Parliament had previously approved a budget of $912 billion for the 2022/23 fiscal year. Dr Clarke explained that the Supplementary Budget reflects amounts provided to cushion the impact of the ongoing Ukraine-Russia conflict on vulnerable Jamaicans. The increase results in a proposed revised budget of $972.0 billion.

This includes expenditure of $2.2 billion under the Energy Co-Pay initiative.

The government contributed 20 percent of the Jamaica Public Service (JPS) bill for April to July of 2022, for all post-paid households that consumed 200 kilowatts of electricity or less, and $3,000 per month over the same period for prepaid residential customers.

Dr Clarke further cited the gas-relief grant to owners of contract carriage and route taxi vehicles amounting to $600 million and $200 million in loans accessible through microfinance institutions under an on-lending facility managed by the Development Bank of Jamaica (DBJ).

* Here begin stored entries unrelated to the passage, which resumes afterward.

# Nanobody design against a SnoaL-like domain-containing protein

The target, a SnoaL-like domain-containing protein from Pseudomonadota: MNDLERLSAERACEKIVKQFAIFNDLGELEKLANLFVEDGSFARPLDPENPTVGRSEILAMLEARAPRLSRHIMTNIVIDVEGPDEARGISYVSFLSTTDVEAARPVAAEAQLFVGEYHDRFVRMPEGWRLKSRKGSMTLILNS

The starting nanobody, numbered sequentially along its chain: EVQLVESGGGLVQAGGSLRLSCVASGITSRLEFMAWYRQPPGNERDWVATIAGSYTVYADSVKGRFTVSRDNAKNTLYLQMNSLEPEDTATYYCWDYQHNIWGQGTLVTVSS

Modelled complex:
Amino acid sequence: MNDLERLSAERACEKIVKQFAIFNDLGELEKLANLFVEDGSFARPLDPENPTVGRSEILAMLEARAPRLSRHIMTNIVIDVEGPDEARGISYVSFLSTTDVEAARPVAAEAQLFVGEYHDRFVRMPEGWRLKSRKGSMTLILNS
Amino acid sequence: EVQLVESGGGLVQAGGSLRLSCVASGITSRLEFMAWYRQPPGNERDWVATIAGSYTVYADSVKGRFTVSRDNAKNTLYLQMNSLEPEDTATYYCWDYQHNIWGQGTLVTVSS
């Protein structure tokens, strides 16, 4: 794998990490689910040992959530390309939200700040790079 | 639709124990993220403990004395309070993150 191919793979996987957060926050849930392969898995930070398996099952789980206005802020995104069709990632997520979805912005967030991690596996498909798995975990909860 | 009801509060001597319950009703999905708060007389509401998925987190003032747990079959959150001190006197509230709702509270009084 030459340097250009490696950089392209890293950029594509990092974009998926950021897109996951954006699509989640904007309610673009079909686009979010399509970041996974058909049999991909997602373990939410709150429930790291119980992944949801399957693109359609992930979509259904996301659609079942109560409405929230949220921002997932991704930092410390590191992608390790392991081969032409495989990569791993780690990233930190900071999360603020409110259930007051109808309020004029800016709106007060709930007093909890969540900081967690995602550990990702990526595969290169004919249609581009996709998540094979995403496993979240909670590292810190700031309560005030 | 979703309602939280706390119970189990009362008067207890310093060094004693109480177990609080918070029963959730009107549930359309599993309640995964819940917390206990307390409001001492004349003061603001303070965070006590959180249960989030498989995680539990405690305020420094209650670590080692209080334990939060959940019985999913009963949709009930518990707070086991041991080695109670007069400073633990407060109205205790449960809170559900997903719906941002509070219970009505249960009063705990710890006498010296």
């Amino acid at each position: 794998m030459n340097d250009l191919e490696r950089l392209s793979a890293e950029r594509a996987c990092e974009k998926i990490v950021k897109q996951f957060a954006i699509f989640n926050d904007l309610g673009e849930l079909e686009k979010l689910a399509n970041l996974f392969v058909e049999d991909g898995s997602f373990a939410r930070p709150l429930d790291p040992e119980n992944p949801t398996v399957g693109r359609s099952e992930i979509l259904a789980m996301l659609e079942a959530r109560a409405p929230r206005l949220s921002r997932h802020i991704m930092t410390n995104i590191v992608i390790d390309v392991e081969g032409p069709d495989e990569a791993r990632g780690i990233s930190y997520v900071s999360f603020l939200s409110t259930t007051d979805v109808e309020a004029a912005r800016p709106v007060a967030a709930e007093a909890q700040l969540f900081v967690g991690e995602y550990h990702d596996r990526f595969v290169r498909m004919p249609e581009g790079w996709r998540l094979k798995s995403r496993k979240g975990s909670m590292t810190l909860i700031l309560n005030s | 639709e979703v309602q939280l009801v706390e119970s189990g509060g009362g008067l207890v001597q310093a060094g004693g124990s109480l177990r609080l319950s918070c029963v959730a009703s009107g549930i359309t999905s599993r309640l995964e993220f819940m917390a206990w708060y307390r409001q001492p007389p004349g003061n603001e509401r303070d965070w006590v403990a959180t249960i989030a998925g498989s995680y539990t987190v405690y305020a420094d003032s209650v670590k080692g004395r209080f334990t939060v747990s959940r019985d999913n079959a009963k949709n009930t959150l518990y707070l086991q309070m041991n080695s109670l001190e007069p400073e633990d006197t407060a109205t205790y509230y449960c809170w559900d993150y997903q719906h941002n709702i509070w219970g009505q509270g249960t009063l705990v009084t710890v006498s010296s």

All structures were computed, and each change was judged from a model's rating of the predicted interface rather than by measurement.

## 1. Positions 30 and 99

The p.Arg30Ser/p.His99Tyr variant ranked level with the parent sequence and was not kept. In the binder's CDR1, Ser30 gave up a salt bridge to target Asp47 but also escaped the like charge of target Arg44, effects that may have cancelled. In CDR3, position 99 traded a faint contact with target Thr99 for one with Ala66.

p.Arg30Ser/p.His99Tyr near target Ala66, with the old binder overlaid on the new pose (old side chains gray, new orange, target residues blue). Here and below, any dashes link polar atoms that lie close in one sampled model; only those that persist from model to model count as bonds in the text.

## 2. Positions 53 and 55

Dr Clarke said disbursement under the gas relief and loan facility is ongoing.

He informed that subsequent to the approval of the 2022/23 Budget, additional measures were announced including back-to-school grants valued at $1.2 billion.

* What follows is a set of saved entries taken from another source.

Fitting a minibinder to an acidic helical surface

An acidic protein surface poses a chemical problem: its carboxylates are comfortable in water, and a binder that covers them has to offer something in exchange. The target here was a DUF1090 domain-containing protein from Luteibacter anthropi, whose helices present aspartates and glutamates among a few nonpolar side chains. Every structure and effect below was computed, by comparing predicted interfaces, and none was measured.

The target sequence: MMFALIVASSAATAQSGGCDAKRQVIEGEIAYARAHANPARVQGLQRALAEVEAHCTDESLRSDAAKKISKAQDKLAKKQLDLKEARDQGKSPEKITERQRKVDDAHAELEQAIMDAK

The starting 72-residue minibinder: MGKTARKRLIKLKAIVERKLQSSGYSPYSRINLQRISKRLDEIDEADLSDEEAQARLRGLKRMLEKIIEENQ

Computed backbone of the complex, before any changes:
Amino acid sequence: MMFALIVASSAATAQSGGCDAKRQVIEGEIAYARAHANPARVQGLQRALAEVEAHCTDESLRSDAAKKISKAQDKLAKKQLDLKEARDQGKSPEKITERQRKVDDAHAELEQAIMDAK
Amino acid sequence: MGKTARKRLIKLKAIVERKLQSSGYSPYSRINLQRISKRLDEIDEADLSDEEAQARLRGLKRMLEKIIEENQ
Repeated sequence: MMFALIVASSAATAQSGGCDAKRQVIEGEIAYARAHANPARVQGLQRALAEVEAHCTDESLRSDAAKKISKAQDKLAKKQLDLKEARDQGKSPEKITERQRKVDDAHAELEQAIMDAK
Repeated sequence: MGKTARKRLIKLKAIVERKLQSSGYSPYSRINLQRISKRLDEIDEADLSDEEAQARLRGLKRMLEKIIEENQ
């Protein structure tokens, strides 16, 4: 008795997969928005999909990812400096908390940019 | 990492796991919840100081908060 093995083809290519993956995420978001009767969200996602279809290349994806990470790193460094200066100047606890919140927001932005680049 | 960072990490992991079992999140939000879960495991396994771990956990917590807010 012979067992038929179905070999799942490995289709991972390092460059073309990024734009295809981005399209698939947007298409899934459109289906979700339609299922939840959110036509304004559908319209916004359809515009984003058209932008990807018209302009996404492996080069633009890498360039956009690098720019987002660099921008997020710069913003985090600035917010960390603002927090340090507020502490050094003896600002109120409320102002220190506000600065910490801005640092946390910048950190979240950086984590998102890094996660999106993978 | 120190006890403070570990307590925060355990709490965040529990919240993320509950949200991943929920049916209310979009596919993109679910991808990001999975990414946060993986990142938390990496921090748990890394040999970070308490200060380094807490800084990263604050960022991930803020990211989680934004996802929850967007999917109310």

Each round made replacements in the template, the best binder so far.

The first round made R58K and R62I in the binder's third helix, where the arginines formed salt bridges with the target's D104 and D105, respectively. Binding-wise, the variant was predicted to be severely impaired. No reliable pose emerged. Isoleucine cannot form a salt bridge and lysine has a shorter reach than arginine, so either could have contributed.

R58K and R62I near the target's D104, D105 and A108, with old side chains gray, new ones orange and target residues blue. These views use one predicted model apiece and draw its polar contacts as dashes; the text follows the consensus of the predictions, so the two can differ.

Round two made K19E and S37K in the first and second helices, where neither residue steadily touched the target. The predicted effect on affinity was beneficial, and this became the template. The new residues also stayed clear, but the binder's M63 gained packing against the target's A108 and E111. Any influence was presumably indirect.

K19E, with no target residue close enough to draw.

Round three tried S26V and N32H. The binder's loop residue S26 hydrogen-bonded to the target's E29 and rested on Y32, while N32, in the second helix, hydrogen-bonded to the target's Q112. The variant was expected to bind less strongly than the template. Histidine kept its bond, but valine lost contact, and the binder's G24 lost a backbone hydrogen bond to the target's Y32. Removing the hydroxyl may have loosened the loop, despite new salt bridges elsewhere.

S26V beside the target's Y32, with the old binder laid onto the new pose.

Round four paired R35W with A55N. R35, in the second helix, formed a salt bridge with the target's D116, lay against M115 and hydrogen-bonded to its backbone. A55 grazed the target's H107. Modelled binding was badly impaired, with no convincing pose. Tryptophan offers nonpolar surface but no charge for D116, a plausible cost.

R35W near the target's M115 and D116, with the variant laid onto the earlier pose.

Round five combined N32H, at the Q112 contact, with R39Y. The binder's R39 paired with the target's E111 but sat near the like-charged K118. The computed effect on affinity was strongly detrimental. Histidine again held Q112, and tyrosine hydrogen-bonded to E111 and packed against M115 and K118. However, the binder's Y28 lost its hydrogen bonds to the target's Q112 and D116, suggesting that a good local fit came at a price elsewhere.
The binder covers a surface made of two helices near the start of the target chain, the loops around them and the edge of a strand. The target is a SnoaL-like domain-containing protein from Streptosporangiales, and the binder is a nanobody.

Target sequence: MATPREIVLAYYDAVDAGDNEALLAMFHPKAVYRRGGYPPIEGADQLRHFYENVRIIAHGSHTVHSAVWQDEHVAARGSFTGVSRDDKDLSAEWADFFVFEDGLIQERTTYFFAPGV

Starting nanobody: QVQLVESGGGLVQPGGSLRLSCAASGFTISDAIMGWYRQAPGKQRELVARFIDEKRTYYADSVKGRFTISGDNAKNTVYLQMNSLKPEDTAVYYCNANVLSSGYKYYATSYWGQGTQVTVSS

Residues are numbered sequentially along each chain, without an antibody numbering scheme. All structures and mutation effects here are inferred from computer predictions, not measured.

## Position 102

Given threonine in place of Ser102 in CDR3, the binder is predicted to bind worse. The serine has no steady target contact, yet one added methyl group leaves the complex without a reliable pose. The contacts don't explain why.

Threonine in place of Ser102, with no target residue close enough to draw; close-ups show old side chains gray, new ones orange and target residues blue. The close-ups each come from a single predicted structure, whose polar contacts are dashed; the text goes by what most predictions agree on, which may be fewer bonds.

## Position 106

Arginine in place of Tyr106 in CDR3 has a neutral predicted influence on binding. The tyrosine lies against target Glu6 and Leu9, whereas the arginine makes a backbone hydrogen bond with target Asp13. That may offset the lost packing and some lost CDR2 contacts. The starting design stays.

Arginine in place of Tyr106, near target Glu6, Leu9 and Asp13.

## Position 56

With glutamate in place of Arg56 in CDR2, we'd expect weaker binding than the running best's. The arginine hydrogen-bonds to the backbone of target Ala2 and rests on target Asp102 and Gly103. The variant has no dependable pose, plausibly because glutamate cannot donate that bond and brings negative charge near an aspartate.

The supplementary estimates also include $21.1 billion for employees under the compensation review programme.

“This arises primarily from discussions with public-sector unions and staff associations in respect of the compensation restructuring programme for implementation during the fiscal year,” Dr Clarke told the House.

There are also increased allocations to ministries and entities. This includes $5.1 billion to the ministry of economic growth and job creation; $3.6 billion to the ministry of health and wellness to support the payment of arrears for goods and services and procurement of drugs and medical supplies; and $6 billion to the ministry of national security, with $1.5 billion for the Jamaica Defence Force (JDF), $3.3 billion for the Jamaica Constabulary Force (JCF), and $862 million for the Department of Correctional Services (DCS).

The Jamaica Urban Transit Company (JUTC) has been allocated $1.1 billion towards the company’s fuel cost and other operating expenses and the ministry of education and youth has received an allocation of $2.2 billion.

Meanwhile, the finance and the public service minister said that the $60 billion in additional expenditure will be financed primarily through an expected $65.5-billion increase in revenue flows.

At the end of September 2022, total revenues were $40.4 billion above budget, including $35 billion from tax revenue.

Dr Clarke said this improved performance has been factored into the current economic forecast, which now anticipates total revenue flows of $815.5 billion for the current 2022/23 fiscal year.